Calls for immediate safeguards
Civic groups, Residents’ Associations and the HBA are urging lawmakers to amend the URA Bill before it passes. They are proposing five critical protections:
> Unanimous consent (100%): Any redevelopment involving the stripping of private titles must require the agreement of all owners.
> Explicit exclusion: Single-title landed homes should be explicitly excluded from forced urban renewal zones.
> Like-for-like replacement: Where owners voluntarily participate, they must be guaranteed a similar property type (landed for landed).
> Independent future-value valuation: Compensation must be based on the future potential value of the redeveloped site, not current market rates.
> The right to remain: Owners should have the right to opt out of relocation if they choose.

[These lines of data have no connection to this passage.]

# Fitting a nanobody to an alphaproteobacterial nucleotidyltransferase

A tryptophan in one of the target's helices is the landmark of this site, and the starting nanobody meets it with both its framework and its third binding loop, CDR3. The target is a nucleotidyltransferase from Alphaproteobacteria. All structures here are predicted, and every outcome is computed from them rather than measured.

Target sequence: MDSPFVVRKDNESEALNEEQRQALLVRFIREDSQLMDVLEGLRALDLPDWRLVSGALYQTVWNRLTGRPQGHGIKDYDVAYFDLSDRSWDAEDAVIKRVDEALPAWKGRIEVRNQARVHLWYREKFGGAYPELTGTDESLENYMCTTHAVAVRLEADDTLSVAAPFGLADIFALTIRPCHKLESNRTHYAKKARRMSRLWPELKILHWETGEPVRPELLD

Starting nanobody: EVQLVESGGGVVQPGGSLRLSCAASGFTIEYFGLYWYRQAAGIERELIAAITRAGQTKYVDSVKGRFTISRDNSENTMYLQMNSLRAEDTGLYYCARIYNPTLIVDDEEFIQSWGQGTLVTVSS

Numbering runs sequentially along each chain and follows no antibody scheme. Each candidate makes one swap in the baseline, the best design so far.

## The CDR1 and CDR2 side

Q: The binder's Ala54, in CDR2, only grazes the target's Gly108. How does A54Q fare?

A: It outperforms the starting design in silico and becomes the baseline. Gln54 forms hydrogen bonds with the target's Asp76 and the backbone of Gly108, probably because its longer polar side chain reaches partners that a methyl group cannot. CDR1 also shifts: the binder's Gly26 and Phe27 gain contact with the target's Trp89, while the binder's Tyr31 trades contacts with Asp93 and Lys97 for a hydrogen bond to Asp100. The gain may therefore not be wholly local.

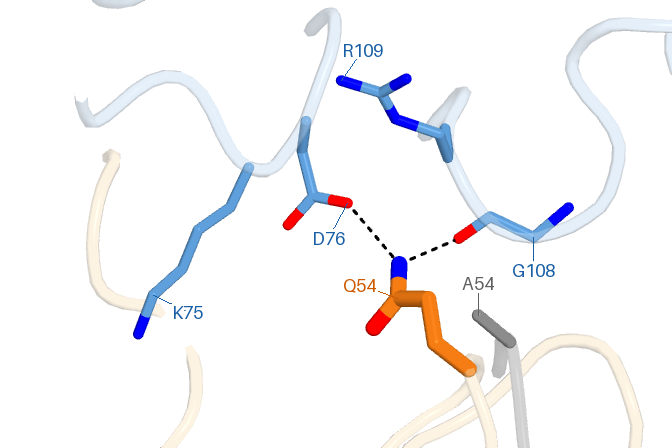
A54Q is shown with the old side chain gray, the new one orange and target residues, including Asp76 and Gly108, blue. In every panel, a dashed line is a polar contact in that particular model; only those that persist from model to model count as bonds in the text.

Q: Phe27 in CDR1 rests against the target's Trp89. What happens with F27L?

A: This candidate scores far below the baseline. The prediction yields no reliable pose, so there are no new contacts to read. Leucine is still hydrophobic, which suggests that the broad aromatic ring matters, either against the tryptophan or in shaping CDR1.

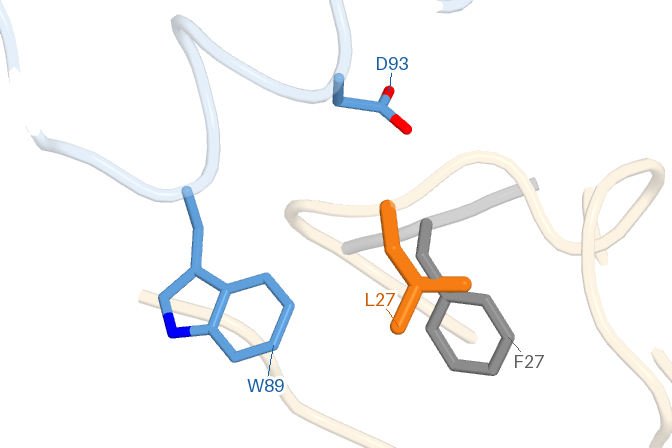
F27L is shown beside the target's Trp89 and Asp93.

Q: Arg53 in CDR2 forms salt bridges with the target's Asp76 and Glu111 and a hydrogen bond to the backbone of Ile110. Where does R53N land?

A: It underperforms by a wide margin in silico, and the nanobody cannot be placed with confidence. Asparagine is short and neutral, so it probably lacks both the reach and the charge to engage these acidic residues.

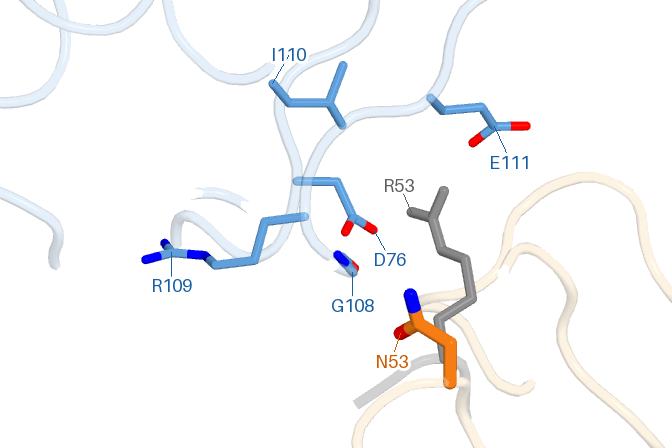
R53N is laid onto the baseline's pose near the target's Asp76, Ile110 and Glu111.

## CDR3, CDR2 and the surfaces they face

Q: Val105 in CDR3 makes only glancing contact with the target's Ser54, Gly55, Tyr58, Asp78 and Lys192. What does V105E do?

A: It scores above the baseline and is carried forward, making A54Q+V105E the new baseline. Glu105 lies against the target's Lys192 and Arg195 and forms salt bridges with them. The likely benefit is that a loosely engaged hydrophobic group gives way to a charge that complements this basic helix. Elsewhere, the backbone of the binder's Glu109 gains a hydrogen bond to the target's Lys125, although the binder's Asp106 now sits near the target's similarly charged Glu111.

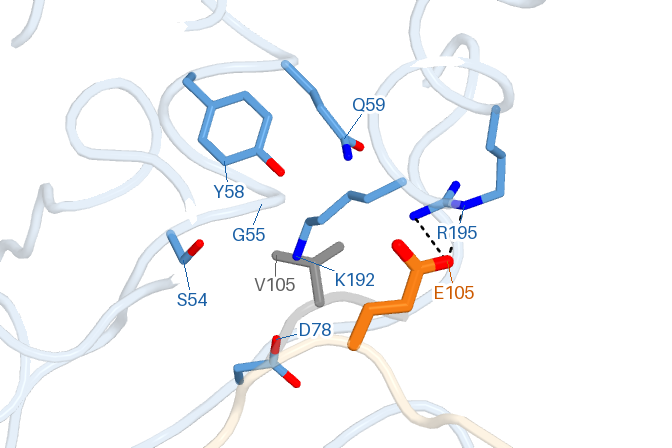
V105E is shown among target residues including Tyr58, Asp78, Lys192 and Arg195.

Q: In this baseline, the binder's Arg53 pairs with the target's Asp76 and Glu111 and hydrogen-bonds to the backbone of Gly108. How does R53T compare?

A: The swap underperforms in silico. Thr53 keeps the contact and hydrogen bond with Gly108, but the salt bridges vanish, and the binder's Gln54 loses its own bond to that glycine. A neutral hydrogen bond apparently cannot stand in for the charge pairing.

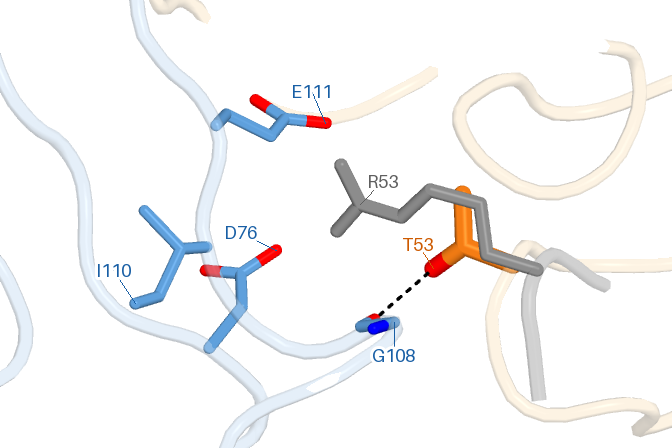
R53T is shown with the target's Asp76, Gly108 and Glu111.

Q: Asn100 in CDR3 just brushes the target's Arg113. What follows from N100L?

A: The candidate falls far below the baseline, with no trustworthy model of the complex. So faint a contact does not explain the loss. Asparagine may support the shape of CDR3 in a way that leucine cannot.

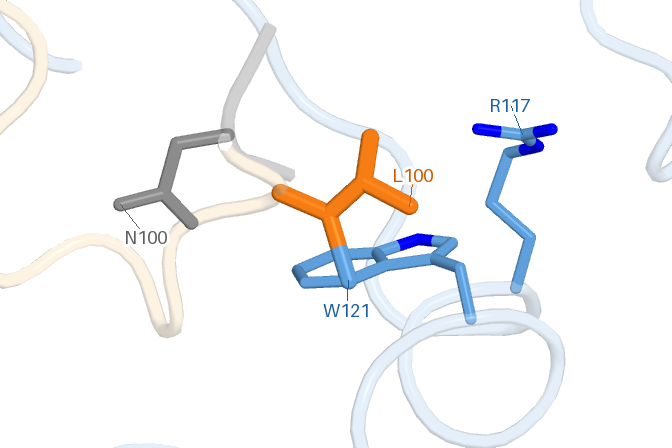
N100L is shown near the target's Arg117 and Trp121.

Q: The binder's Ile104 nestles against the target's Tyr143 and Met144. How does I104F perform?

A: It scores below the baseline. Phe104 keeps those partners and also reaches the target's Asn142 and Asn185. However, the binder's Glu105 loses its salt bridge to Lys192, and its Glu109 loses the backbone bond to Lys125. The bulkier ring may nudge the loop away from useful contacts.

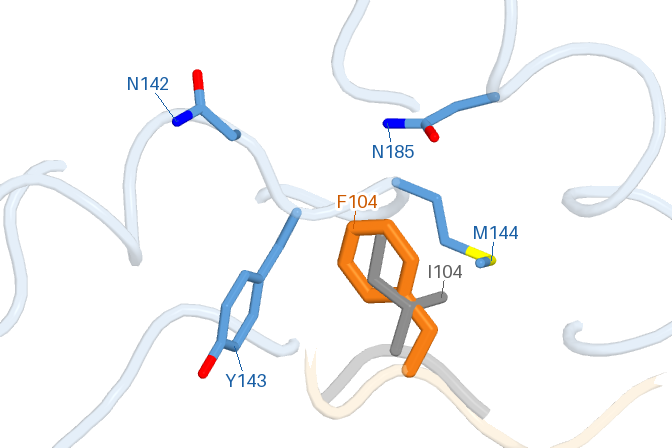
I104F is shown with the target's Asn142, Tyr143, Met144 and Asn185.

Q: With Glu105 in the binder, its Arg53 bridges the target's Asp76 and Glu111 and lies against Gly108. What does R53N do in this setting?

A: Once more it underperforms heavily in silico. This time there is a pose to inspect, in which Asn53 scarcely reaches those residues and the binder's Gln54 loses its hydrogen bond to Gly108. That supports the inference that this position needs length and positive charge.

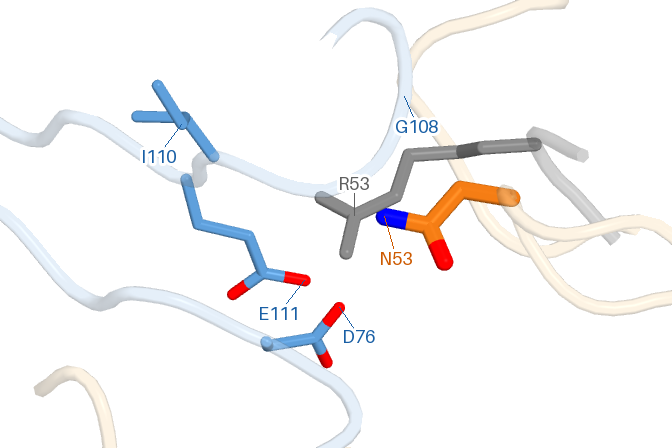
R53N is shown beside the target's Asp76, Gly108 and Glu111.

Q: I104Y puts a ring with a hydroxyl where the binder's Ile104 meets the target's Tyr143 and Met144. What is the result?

HBA is also calling for mandatory state-level public hearings before any area is designated for renewal, ensuring developers cannot misuse the legislation behind closed doors.
Five critical risks for landed owners
1. Universal application: The Bill applies to all property types – residential, business or industrial.
2. The age trigger: Your 30-year-old home may be labelled underutilised to justify a takeover.
3. The 75% threshold: Once three-quarters of your neighbours agree, your property rights may be effectively terminated.
4. Loss of landed status: You are not guaranteed a landed replacement; you may be forced into a condominium.
5. Community erasure: Mature, low-density neighbourhoods risk being replaced by high-density commercial blocks.
Landed-home owners in Malaysia can no longer assume they are immune to redevelopment pressures just because they own the ground their house sits on.
If the URA Bill passes in its current form, the very nature of landed living will be altered forever.
This is not merely about urban renewal. For many, it represents a forced surrender of their most valuable asset.
Homeowners must act with urgency – speak to local representatives, monitor parliamentary updates and push for stronger legal protections.
Progress in our cities must be balanced with the protection of the people who live in them. Don’t wait until the bulldozers arrive to realise that your indefeasible title has been legislated away.